Transcribe exactly everything in the data below from the line containing "Designer: Every structure" down to the line containing "Designer: Far lower.", both lines included and nothing further.
━━ DATASET CONTENT ━━
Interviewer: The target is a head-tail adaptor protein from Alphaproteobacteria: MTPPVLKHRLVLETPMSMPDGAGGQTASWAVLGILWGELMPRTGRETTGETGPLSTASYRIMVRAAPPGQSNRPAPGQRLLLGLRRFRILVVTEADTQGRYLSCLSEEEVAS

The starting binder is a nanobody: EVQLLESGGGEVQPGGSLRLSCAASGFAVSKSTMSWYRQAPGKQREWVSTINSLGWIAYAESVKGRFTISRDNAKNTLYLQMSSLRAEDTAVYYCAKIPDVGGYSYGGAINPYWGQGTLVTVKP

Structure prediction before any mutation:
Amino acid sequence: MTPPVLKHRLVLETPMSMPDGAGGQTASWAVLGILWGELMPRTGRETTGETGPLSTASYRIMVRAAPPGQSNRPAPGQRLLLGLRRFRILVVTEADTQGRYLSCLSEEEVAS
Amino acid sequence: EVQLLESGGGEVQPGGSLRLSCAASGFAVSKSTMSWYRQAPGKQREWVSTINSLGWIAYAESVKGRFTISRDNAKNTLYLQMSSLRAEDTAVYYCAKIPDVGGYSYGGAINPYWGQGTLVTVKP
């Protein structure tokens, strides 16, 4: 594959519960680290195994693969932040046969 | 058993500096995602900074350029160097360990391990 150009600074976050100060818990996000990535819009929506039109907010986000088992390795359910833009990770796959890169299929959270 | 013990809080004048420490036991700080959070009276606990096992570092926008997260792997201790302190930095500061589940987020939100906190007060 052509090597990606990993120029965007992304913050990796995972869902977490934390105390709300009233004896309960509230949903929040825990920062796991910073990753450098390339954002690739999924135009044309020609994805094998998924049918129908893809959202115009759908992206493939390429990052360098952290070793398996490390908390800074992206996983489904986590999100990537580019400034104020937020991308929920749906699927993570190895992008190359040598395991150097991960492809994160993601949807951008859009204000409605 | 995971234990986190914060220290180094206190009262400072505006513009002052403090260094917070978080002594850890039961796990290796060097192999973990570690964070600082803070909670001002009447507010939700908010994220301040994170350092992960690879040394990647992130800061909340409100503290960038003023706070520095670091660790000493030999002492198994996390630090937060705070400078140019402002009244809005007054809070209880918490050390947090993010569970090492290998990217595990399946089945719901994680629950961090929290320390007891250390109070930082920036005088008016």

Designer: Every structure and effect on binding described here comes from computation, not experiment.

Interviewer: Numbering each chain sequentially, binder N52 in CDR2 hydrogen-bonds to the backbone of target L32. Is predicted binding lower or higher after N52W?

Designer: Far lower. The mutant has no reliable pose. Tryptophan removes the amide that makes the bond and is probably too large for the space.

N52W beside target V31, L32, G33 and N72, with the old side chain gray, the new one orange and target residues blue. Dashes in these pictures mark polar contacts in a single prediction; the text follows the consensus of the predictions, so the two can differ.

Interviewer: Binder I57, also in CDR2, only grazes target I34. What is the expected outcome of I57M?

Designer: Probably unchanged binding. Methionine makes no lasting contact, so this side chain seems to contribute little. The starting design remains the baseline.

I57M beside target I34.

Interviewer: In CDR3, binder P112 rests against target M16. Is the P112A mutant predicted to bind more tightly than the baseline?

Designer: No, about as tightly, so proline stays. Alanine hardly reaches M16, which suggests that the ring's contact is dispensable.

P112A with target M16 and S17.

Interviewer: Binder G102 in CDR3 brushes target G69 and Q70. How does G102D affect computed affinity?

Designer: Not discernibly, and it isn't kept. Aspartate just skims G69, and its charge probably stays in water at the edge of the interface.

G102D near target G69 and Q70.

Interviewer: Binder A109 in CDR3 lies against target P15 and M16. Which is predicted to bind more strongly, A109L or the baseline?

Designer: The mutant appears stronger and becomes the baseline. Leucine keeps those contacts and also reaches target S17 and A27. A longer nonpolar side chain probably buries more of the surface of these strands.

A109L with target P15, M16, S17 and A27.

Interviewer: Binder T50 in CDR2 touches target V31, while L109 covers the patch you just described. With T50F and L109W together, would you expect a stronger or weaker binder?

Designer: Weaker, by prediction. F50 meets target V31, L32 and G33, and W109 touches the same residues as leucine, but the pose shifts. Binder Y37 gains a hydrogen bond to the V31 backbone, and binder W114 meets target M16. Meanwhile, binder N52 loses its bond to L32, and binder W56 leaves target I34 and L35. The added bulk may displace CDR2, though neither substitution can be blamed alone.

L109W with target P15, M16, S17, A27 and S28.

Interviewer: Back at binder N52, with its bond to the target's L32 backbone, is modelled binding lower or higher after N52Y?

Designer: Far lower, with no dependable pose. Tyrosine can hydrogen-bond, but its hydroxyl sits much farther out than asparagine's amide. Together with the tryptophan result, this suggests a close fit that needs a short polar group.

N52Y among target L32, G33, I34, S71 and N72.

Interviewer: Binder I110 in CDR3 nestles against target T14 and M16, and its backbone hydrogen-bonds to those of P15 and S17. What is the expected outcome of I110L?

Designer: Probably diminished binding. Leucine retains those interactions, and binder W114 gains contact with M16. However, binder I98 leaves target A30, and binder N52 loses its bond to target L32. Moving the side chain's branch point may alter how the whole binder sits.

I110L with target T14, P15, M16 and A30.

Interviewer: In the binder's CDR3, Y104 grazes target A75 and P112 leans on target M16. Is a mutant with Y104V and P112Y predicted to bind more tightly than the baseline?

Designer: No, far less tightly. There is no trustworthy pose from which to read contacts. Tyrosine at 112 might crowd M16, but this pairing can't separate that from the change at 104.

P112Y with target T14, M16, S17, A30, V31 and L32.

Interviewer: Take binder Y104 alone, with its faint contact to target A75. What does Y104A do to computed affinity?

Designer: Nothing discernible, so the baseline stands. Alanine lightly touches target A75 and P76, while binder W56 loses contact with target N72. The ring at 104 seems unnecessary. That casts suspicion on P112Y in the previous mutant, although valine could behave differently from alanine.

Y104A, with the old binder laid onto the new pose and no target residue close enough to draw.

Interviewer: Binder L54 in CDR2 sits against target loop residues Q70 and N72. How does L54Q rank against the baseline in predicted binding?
━━━
_PROBLEM SOLUTION_
Designer: Every structure and effect on binding described here comes from computation, not experiment.

Interviewer: Numbering each chain sequentially, binder N52 in CDR2 hydrogen-bonds to the backbone of target L32. Is predicted binding lower or higher after N52W?

Designer: Far lower. The mutant has no reliable pose. Tryptophan removes the amide that makes the bond and is probably too large for the space.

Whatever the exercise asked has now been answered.